Please return every line in the following data that includes the string "which".

******************************

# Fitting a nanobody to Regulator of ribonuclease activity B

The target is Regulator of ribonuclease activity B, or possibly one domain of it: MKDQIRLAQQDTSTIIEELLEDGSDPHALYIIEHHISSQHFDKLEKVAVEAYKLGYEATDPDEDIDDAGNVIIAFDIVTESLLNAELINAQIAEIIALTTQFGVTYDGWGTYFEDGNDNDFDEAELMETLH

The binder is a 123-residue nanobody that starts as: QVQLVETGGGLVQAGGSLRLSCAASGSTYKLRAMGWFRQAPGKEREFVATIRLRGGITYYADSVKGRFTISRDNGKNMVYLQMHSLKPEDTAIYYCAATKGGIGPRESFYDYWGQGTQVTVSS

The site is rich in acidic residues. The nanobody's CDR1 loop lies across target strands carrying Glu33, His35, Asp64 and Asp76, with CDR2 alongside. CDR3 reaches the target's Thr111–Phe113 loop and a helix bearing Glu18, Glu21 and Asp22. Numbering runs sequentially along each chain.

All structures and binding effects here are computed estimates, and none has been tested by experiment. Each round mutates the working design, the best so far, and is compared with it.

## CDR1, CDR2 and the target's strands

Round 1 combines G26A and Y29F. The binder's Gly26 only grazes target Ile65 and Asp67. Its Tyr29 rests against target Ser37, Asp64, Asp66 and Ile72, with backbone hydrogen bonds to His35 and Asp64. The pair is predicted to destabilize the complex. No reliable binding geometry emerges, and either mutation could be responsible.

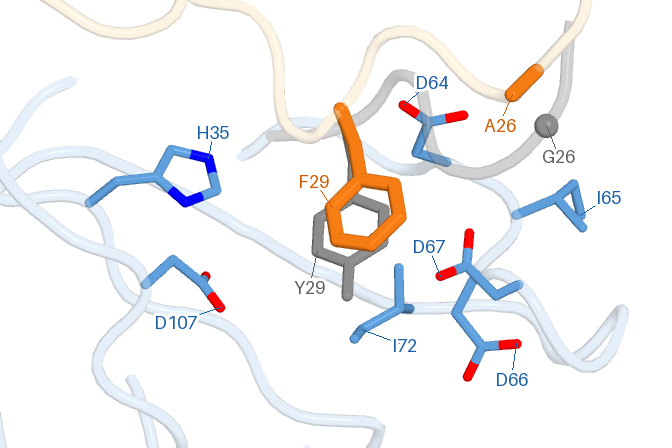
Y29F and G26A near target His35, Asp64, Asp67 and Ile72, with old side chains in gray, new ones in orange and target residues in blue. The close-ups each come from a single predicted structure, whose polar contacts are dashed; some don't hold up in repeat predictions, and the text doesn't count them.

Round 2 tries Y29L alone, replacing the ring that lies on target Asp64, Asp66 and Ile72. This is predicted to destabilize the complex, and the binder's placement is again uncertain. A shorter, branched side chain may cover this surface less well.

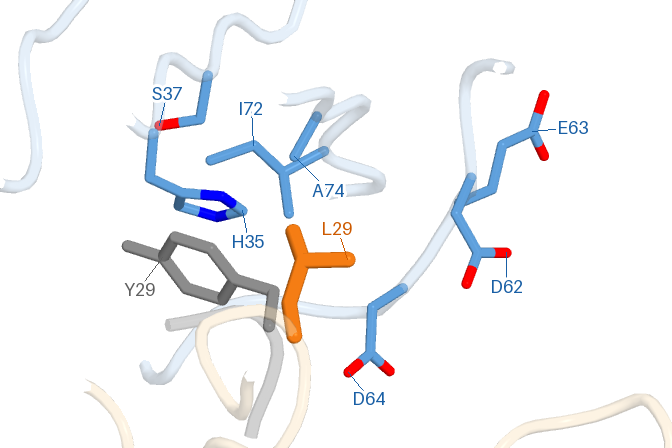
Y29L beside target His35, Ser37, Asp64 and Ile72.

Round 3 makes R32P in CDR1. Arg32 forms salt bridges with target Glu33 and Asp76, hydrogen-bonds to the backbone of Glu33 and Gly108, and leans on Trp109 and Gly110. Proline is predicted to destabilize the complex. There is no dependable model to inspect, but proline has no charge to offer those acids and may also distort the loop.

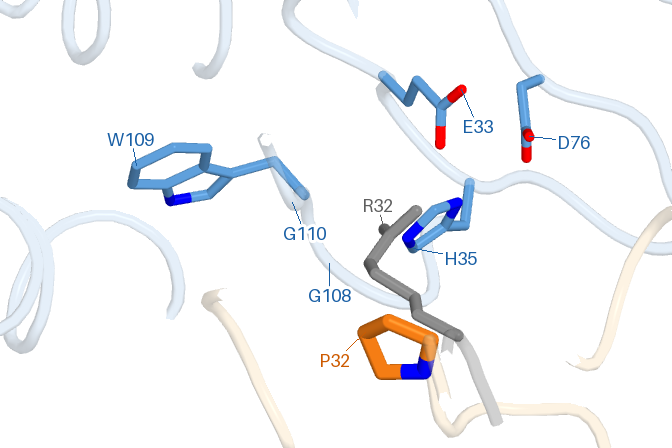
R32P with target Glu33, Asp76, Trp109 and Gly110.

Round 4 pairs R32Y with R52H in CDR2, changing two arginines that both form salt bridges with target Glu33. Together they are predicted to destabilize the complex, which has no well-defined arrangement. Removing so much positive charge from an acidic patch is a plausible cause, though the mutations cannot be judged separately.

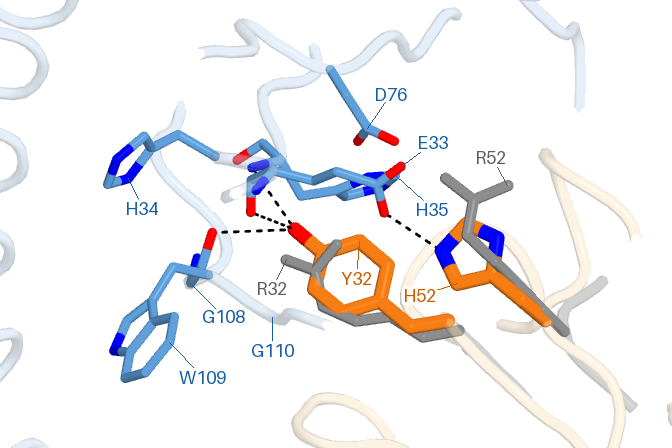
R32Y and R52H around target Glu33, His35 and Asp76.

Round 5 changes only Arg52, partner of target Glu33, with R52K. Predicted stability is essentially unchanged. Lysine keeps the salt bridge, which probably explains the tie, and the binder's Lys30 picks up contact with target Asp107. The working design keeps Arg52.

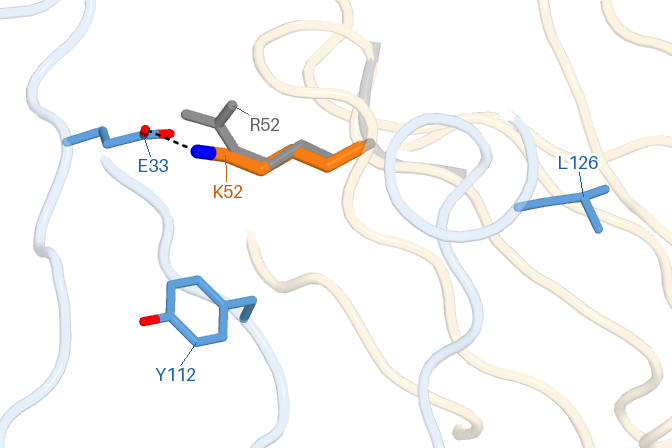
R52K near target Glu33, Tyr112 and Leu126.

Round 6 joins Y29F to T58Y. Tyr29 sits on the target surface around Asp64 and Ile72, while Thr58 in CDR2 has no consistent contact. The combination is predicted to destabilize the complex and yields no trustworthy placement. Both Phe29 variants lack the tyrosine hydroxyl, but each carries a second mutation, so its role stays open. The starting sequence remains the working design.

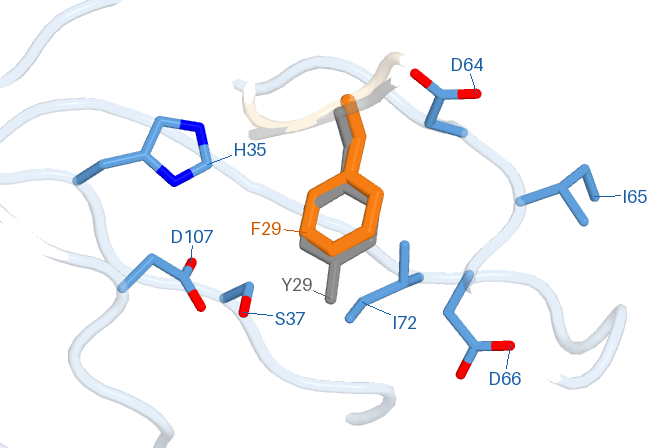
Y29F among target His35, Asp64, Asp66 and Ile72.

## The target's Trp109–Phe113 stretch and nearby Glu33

******************************

* _Exercise solution_
Round 4 pairs R32Y with R52H in CDR2, changing two arginines that both form salt bridges with target Glu33. Together they are predicted to destabilize the complex, which has no well-defined arrangement. Removing so much positive charge from an acidic patch is a plausible cause, though the mutations cannot be judged separately.
Round 5 changes only Arg52, partner of target Glu33, with R52K. Predicted stability is essentially unchanged. Lysine keeps the salt bridge, which probably explains the tie, and the binder's Lys30 picks up contact with target Asp107. The working design keeps Arg52.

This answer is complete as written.